Yokoyama, who currently plays for the Washington Spirit and represented Japan at the 2019 Women’s World Cup, intends to live as a man after quitting soccer. Their announcement came in a video posted to the YouTube channel of friend and former Nadeshiko teammate Yuki Nagasato on Saturday.

“In the future when there are others like me, in soccer or in other sports, I hope they’ll be able to say “Well, (Yokoyama) came out so I can come out too,” Yokoyama said in the video.

Speaking to reporters on Wednesday, WE League Chairperson Kikuko Okajima commended Yokoyama for their “bravery” and said she hoped Japan’s new professional women’s soccer circuit would be able to promote tolerance and understanding towards sexual minorities in a nation where mainstream LGBTQ acceptance has only started to build momentum in recent years.

“Yokoyama came out in a way that shows they want to live on their own terms,” Okajima said. “In their video, they said were able to come out because they’re in America, and they wouldn’t have been able to do that in Japan,” Okajima said. “Athletes have a very high place in U.S. society, and as Biden said they have the power to give courage to younger people who are closeted.

“Through the launch of the WE League, we want to promote the acceptance of sexual diversity within women’s sports and show that it’s okay to live how you want.”

Asked if Prime Minister Suga agreed with Biden’s message, Chief Cabinet Secretary Katsunobu Kato offered more measured support for the LGBTQ community within Japan in comments that came one week after the ruling Liberal Democratic Party failed to pass a bill promoting LGBTQ understanding.

“We recognize that diversity is important and that everyone’s dignity and human rights should be respected, and we want to engage in creating a community in which everyone can live freely,” Kato said.

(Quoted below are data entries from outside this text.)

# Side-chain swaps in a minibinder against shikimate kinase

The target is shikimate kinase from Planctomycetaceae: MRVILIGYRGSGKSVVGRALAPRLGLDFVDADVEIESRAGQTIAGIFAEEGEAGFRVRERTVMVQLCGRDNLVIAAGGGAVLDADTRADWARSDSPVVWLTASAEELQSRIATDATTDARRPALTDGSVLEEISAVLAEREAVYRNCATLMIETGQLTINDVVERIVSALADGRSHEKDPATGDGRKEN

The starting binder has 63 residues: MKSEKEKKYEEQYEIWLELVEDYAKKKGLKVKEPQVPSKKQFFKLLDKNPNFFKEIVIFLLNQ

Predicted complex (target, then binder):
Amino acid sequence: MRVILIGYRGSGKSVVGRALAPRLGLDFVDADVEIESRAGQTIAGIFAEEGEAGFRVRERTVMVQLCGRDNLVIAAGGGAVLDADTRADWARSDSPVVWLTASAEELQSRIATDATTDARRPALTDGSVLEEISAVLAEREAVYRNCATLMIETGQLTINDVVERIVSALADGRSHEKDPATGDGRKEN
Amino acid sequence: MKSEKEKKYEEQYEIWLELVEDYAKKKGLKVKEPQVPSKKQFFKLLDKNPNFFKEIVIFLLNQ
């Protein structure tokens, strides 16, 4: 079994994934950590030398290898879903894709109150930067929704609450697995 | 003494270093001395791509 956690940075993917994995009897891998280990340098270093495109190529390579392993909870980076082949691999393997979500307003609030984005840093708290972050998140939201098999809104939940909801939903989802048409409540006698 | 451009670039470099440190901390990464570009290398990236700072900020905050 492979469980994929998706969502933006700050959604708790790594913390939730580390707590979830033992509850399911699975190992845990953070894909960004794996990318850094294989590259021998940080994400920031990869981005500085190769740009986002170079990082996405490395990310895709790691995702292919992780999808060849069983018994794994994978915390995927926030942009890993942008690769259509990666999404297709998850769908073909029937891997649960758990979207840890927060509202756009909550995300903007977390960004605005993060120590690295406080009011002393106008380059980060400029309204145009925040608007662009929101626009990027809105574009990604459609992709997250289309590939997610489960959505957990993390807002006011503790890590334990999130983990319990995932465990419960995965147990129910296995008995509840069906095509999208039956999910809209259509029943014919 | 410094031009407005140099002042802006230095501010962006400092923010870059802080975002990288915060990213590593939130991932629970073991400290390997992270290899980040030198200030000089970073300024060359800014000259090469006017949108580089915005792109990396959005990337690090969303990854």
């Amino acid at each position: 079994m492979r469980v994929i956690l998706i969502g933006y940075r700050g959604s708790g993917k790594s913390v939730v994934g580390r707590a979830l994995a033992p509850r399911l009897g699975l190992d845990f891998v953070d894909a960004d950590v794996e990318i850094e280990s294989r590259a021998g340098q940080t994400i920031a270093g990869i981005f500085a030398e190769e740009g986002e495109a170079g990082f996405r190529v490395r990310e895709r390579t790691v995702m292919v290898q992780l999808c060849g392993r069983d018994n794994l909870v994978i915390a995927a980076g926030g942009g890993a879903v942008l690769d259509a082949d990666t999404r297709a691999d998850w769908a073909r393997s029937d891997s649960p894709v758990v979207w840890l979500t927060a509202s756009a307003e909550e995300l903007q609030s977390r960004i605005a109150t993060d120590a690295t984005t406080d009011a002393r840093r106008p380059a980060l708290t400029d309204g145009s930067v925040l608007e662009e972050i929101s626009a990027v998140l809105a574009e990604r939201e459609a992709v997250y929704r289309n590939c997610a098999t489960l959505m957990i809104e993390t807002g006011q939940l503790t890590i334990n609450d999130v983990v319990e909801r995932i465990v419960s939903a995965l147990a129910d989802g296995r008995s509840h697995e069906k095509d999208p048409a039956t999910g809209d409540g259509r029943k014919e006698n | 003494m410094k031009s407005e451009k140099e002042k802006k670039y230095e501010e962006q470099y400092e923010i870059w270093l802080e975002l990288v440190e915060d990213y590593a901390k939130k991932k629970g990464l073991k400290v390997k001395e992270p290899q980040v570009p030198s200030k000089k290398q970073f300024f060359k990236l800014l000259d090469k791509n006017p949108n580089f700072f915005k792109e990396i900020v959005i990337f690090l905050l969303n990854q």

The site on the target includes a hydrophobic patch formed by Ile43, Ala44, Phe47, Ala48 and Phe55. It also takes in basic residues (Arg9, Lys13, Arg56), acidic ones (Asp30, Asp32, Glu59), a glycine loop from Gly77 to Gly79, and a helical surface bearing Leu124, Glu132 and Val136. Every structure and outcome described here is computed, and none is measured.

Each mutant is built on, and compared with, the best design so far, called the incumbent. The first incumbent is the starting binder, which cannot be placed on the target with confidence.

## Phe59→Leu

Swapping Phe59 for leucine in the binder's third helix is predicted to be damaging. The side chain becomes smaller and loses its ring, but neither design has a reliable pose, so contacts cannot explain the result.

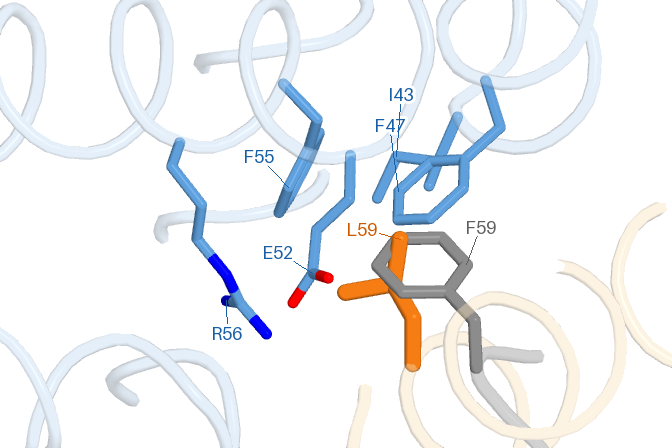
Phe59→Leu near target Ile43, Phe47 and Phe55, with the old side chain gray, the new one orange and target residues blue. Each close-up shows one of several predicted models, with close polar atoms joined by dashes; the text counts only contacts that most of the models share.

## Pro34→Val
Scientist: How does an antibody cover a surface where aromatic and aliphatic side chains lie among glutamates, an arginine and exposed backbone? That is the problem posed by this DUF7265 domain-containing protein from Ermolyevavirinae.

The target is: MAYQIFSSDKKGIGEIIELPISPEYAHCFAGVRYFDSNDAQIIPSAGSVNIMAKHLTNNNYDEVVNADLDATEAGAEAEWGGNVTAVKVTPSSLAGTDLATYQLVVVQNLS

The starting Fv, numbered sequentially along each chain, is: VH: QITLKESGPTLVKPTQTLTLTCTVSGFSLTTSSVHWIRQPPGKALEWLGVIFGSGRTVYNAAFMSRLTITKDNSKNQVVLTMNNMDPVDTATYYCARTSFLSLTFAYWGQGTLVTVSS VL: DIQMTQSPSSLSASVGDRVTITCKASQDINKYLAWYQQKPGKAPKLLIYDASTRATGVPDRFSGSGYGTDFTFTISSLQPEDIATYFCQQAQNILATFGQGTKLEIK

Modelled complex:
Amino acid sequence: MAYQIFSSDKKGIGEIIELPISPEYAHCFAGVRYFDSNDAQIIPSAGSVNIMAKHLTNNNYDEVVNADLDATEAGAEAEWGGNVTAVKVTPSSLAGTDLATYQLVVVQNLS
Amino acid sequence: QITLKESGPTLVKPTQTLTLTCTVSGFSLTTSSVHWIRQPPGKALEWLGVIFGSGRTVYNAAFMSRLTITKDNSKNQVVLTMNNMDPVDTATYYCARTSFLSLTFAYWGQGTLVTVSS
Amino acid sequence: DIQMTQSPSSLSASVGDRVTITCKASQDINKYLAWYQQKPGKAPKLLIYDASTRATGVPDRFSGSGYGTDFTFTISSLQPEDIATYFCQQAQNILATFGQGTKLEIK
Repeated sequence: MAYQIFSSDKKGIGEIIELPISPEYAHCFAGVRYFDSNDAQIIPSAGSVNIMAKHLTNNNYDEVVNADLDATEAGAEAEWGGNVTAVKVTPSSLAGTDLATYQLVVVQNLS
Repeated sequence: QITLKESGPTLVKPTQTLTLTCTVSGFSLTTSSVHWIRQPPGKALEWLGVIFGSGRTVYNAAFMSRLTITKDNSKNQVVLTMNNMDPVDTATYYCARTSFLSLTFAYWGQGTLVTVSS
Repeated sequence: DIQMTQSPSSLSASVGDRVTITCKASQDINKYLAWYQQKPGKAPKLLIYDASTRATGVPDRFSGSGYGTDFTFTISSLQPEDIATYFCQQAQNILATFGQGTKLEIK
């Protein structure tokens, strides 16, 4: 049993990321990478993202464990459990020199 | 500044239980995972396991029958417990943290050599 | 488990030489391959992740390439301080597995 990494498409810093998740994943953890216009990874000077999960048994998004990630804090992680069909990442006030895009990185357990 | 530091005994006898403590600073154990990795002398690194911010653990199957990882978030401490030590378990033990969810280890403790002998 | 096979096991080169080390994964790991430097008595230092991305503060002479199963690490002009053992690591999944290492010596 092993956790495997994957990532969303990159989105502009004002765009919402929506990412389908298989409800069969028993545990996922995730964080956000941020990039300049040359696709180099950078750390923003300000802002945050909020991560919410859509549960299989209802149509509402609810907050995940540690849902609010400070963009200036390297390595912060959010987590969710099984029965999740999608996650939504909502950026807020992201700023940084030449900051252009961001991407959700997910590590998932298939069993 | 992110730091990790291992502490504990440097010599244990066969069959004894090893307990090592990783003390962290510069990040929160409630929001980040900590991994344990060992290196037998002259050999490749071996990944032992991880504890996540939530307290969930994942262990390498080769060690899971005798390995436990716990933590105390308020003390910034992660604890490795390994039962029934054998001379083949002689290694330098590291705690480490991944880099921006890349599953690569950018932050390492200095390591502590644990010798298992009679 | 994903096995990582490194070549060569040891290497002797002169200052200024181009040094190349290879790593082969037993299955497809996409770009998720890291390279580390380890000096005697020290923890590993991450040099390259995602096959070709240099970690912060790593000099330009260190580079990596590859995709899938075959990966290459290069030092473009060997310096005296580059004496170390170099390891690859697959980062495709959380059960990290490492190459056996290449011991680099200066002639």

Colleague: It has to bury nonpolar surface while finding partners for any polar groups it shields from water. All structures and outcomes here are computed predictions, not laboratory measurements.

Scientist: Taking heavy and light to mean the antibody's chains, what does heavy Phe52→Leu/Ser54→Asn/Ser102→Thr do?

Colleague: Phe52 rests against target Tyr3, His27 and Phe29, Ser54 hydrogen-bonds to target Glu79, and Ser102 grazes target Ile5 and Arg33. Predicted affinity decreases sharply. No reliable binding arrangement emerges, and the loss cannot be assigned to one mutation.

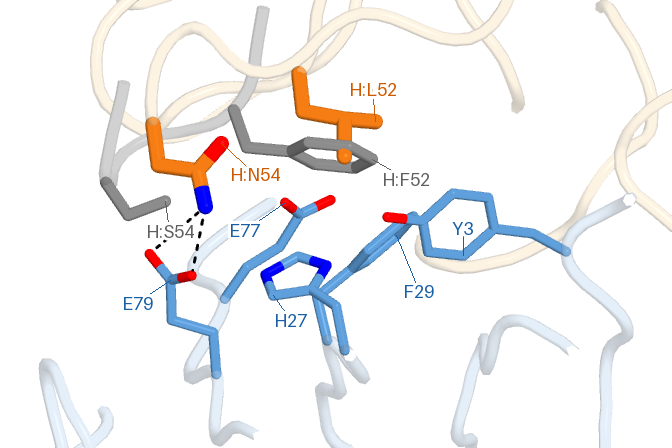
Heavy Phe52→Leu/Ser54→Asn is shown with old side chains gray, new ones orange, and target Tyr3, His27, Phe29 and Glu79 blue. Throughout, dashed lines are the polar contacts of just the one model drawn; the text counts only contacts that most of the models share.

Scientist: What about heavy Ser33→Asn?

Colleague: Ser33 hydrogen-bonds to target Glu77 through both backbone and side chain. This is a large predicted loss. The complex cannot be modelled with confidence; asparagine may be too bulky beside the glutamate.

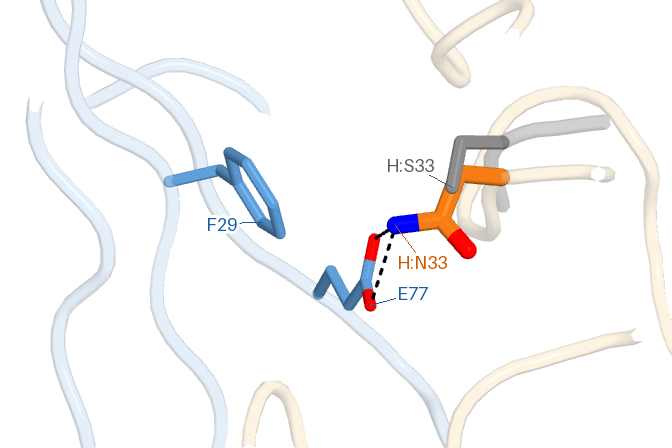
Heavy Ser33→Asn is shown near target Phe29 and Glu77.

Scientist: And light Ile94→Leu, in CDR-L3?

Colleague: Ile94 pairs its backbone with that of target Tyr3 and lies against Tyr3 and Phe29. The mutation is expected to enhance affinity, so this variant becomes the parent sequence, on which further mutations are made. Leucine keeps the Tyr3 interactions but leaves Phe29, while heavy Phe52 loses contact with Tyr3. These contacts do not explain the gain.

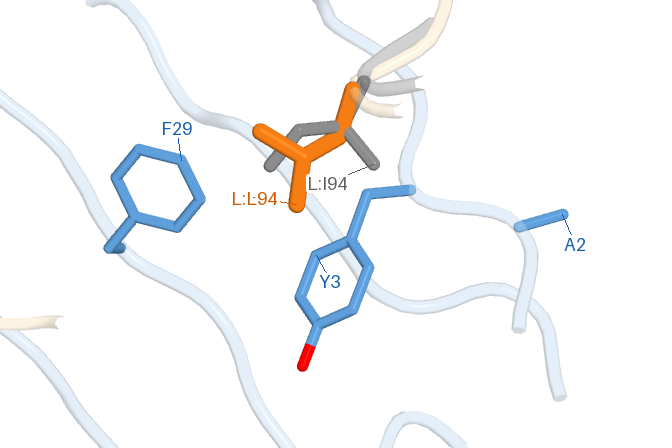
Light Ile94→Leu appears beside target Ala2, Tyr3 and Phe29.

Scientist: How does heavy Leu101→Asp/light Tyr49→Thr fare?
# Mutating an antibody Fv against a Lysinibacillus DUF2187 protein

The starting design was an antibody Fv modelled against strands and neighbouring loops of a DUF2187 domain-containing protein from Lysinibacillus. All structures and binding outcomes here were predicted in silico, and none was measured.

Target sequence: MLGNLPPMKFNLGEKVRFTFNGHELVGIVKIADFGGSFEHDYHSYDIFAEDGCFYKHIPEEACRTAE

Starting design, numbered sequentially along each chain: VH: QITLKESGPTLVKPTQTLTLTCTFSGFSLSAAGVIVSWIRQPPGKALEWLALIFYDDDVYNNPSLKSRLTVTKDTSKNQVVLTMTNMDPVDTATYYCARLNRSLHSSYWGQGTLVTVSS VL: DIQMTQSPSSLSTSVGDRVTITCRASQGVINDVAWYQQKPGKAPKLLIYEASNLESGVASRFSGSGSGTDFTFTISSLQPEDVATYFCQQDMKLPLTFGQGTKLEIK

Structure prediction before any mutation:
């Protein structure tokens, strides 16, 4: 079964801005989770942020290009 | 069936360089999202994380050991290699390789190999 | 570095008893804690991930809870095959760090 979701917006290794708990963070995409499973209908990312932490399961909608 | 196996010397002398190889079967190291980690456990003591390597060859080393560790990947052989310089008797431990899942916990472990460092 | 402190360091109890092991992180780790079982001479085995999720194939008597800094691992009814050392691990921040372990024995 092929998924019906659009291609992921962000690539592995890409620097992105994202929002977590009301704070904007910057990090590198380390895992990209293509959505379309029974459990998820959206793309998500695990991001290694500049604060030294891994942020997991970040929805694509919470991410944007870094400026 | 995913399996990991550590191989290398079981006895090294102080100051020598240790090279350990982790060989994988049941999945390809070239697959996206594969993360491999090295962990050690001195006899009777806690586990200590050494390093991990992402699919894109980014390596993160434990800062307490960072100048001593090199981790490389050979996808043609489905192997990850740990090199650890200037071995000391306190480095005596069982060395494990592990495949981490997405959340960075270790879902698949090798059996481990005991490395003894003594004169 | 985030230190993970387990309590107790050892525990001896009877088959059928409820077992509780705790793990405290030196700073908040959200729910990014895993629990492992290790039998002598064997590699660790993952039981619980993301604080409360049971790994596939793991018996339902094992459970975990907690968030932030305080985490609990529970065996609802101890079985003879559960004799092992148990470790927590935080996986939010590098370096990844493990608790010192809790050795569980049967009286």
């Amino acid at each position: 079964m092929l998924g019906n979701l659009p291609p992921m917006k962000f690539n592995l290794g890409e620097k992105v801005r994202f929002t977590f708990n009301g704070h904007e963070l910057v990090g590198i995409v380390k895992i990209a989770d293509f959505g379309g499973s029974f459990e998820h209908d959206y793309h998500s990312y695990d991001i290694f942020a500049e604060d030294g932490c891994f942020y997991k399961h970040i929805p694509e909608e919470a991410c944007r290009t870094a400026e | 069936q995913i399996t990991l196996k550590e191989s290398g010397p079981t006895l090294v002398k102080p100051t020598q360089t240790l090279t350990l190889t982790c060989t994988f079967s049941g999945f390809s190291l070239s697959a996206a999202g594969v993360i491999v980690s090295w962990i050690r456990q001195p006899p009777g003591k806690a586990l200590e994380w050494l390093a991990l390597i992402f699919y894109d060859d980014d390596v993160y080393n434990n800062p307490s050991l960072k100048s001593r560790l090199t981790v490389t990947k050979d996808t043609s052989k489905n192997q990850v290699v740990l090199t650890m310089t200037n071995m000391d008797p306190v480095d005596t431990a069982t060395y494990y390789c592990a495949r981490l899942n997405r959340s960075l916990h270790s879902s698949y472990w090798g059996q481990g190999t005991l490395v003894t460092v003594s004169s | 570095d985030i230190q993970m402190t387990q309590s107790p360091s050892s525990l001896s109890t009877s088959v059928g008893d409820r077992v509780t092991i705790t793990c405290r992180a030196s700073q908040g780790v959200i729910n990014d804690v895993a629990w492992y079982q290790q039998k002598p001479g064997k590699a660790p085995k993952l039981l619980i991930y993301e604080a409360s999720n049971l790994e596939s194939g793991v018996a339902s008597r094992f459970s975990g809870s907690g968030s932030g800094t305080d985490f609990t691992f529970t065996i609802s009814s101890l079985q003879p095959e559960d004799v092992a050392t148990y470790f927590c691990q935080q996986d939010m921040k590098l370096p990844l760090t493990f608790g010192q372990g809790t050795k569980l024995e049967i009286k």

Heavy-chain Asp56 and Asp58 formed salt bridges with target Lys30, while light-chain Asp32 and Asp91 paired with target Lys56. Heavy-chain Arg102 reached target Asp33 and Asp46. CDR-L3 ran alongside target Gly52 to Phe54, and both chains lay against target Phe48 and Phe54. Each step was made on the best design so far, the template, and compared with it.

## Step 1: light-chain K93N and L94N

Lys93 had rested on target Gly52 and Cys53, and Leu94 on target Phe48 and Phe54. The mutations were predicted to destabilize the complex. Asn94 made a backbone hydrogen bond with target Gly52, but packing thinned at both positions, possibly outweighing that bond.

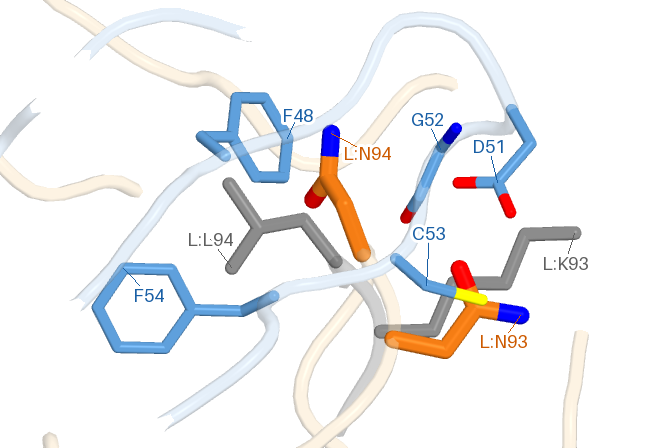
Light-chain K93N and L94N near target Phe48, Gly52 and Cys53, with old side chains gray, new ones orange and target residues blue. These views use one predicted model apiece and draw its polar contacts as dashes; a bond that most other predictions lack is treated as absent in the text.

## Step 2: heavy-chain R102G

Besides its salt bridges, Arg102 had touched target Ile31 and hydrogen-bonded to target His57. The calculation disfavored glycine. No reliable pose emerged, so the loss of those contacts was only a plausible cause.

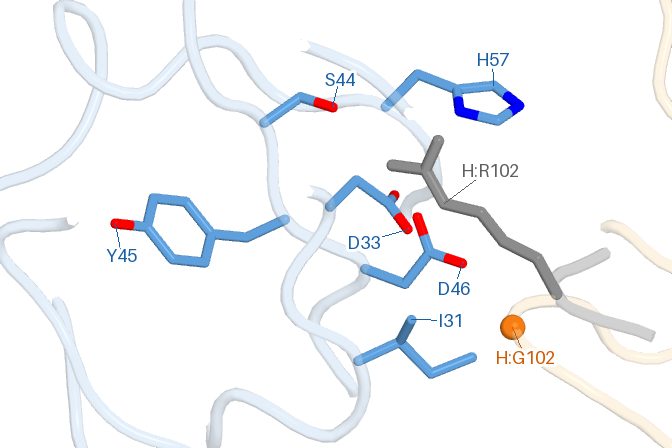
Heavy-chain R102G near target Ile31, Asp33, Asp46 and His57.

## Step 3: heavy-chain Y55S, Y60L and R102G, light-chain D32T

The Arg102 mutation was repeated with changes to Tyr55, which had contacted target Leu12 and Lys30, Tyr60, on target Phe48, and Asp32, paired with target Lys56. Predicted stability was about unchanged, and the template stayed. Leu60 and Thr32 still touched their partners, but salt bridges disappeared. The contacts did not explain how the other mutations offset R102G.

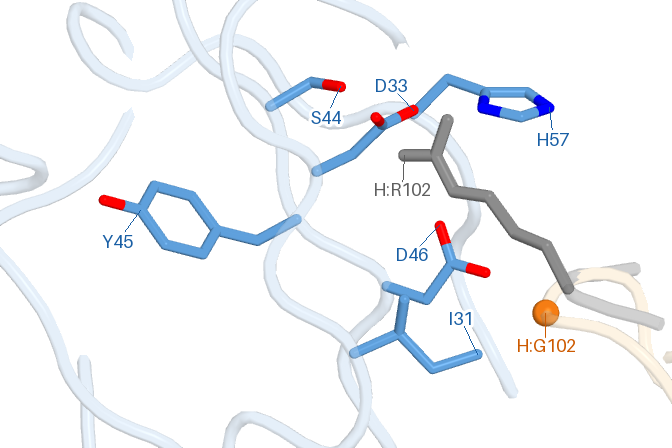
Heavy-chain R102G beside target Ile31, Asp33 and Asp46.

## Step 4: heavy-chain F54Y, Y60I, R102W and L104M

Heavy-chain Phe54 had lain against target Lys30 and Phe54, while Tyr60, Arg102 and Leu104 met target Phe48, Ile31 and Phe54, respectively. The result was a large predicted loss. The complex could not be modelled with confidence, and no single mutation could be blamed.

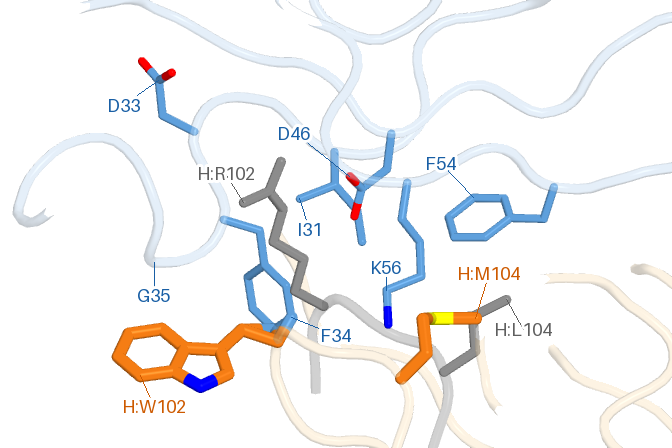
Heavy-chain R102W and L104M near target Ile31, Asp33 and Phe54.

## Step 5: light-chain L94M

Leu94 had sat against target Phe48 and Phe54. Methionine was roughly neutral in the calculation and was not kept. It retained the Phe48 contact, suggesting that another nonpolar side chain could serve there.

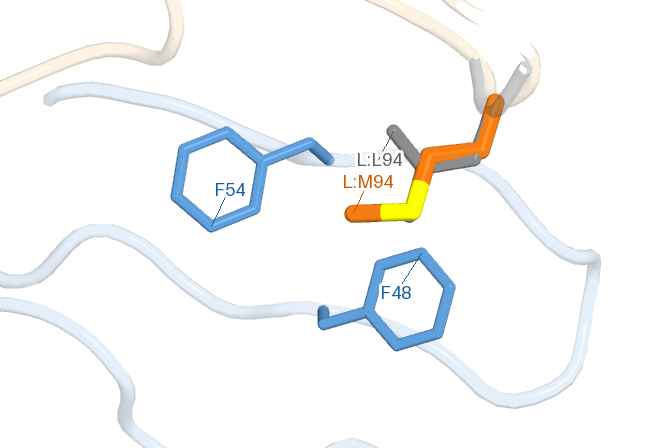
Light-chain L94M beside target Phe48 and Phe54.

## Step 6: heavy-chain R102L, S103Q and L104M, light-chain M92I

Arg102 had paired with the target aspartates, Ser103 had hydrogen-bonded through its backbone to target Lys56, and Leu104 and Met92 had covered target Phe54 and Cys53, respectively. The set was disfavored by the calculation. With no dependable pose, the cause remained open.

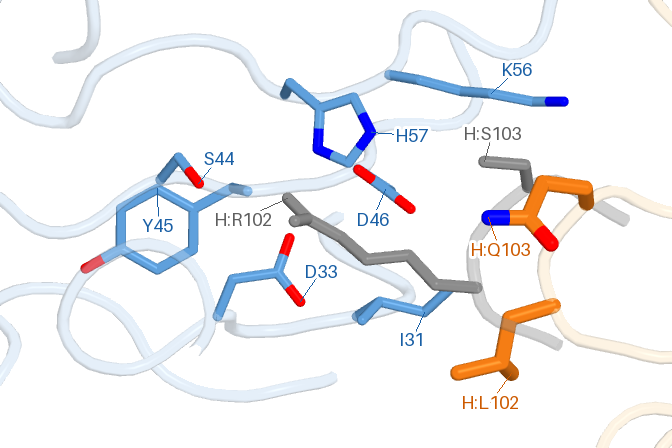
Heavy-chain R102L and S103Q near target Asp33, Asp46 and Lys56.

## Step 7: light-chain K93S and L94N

Nassib, who joined the Raiders in 2020 after playing a combined four seasons with the Cleveland Browns and Tampa Bay Buccaneers, said in an Instagram video that “I’ve been meaning to do this for a while now, but I finally feel comfortable enough to get this off my chest.

“I hope one day videos like this and the whole coming out process are not necessary, but until then I’m going to do my best, and do my part to cultivate a culture that’s accepting (and) compassionate,” he added before saying he would donate $100,000 to the Trevor Project, an LGBTQ youth advocacy and suicide prevention group.

The pair joined a relatively small but growing group of athletes who have come out as LGBTQ during their competitive careers, earning praise from activists and athlete’s groups.

“Huge respect for @yoko10_official and their bravery in sharing their story so authentically. A powerful and inspiring message,” global soccer player union FIFPRO tweeted on Wednesday.

In an earlier tweet, FIFPRO said of Nassib: “It’s a moment for athletes across sport and genders to be proud of and inspired by, as we keep striving for environments where all players can freely be themselves.”